→ **ASSIGNMENT**
Please work out the number of lines in the following material that include "dashes", and reply with only that number.

→ **SUPPLIED DATA**

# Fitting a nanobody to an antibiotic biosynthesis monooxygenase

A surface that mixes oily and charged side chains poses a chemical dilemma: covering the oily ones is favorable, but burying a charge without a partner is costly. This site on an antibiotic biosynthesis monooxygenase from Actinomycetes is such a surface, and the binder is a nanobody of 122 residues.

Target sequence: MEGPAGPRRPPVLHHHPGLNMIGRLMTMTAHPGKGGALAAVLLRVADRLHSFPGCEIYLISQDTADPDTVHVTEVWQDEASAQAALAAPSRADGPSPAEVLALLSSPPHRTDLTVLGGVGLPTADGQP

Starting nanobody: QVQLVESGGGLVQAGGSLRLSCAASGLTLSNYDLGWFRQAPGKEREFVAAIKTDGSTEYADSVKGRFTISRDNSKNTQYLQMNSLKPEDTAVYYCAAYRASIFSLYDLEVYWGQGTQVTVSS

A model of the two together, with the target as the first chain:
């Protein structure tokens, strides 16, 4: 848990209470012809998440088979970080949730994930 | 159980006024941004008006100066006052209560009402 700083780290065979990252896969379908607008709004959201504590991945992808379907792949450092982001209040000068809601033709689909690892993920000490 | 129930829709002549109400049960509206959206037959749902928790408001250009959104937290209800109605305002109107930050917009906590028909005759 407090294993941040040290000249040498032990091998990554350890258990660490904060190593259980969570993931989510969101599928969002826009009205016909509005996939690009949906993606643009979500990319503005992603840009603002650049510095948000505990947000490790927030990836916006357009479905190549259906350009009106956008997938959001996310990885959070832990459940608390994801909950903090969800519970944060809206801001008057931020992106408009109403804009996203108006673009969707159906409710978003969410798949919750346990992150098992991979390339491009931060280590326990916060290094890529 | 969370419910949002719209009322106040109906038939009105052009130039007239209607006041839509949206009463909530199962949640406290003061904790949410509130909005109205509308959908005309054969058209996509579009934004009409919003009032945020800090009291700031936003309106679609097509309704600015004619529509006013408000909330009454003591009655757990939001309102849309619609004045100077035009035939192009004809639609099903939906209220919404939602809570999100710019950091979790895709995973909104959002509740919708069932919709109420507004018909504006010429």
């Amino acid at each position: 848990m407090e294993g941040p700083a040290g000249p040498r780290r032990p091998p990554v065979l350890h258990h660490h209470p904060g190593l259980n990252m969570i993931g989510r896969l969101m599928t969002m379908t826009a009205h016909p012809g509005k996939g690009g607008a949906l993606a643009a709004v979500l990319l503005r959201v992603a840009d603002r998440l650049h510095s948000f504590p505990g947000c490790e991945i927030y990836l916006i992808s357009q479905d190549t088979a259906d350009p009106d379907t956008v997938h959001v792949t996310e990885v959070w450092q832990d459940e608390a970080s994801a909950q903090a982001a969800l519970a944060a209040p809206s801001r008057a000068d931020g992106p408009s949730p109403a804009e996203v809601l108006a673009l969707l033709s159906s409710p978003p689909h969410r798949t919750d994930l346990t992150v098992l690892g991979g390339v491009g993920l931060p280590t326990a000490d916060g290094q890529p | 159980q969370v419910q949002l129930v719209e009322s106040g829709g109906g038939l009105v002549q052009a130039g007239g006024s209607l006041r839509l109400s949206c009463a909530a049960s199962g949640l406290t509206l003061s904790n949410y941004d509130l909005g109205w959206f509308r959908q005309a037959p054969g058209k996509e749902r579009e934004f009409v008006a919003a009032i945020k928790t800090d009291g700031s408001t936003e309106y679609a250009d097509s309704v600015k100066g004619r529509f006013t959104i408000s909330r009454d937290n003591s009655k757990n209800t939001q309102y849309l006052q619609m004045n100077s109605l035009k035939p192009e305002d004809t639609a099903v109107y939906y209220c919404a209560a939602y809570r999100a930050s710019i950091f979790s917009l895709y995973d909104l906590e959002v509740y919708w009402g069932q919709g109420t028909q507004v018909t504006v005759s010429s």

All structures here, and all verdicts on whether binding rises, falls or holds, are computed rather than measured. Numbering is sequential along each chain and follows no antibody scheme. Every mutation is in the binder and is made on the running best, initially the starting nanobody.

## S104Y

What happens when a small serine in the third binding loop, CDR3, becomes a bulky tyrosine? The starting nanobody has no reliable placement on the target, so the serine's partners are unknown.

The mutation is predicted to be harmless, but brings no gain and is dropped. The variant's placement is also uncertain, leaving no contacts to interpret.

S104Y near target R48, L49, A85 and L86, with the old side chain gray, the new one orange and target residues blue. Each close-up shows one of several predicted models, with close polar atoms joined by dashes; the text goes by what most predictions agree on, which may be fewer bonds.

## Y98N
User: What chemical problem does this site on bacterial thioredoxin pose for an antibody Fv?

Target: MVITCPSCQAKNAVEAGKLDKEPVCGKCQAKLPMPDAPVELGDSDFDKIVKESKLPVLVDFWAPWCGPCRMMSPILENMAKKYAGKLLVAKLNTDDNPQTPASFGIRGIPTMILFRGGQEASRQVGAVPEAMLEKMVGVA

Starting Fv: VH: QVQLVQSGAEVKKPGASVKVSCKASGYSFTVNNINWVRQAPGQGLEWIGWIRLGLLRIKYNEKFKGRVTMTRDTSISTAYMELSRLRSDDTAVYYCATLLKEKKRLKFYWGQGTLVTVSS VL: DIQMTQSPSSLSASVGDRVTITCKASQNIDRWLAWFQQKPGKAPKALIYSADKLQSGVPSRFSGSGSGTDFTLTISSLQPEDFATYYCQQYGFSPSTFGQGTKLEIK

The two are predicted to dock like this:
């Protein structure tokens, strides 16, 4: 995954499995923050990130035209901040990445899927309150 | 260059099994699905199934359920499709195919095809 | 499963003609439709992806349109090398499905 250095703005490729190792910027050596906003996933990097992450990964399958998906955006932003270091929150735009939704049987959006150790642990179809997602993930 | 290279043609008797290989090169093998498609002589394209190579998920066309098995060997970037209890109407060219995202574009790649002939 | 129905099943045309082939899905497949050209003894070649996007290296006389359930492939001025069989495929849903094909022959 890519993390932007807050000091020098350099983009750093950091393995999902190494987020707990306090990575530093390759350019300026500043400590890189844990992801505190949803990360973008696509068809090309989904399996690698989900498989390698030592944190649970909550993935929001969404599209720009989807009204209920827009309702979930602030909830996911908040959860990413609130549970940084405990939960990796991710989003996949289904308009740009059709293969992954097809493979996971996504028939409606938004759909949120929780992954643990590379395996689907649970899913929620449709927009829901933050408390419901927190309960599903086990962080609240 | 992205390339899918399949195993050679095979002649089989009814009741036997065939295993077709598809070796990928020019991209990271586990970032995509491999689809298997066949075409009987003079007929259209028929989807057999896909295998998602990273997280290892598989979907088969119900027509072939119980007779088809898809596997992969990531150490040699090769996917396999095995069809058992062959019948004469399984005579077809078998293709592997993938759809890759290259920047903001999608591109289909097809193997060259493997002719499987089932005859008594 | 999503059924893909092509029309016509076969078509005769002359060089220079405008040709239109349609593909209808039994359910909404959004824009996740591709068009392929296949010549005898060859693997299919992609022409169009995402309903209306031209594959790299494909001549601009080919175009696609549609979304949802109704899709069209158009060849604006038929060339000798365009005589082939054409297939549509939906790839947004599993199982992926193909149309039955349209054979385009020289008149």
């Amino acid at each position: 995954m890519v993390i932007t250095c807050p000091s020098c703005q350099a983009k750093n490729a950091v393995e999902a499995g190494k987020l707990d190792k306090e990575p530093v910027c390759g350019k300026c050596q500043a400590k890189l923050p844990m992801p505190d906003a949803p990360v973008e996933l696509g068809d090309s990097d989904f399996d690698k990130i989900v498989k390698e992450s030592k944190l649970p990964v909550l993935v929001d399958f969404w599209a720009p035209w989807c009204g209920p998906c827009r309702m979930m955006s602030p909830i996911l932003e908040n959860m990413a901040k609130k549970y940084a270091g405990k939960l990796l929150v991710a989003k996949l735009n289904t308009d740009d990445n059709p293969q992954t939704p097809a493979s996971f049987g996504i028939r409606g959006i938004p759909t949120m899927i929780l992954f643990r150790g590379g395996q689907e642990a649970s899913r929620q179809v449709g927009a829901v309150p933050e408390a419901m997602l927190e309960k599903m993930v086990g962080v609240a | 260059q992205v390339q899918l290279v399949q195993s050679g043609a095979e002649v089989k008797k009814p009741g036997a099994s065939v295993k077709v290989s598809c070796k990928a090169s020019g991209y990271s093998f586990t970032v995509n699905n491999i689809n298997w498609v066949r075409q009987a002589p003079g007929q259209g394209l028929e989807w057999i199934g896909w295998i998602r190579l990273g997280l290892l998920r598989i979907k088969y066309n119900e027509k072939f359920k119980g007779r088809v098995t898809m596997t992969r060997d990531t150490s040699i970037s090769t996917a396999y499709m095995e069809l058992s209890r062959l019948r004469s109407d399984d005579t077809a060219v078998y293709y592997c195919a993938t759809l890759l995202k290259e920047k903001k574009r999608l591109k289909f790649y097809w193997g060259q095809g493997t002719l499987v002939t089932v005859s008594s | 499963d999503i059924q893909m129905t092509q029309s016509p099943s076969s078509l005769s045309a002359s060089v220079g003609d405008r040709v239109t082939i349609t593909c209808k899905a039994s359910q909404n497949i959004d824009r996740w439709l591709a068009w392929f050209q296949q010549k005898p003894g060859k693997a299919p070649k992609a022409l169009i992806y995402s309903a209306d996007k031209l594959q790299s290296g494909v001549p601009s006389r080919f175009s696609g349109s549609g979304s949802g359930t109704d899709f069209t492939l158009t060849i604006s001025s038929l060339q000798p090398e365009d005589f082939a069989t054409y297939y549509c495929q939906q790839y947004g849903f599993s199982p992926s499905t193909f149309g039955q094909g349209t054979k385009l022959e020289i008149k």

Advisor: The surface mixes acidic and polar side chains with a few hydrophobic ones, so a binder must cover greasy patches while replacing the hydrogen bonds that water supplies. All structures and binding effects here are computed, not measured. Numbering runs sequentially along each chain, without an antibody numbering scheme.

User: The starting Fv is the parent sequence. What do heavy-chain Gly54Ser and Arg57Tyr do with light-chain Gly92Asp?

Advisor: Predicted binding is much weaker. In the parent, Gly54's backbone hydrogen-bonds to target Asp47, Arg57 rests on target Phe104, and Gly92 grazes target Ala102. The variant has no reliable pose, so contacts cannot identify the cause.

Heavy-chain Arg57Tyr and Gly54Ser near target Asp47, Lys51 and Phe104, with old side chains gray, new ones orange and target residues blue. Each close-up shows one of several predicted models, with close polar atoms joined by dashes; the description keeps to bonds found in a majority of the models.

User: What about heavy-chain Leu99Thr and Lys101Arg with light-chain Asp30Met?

→ **EXERCISE ANSWER**
2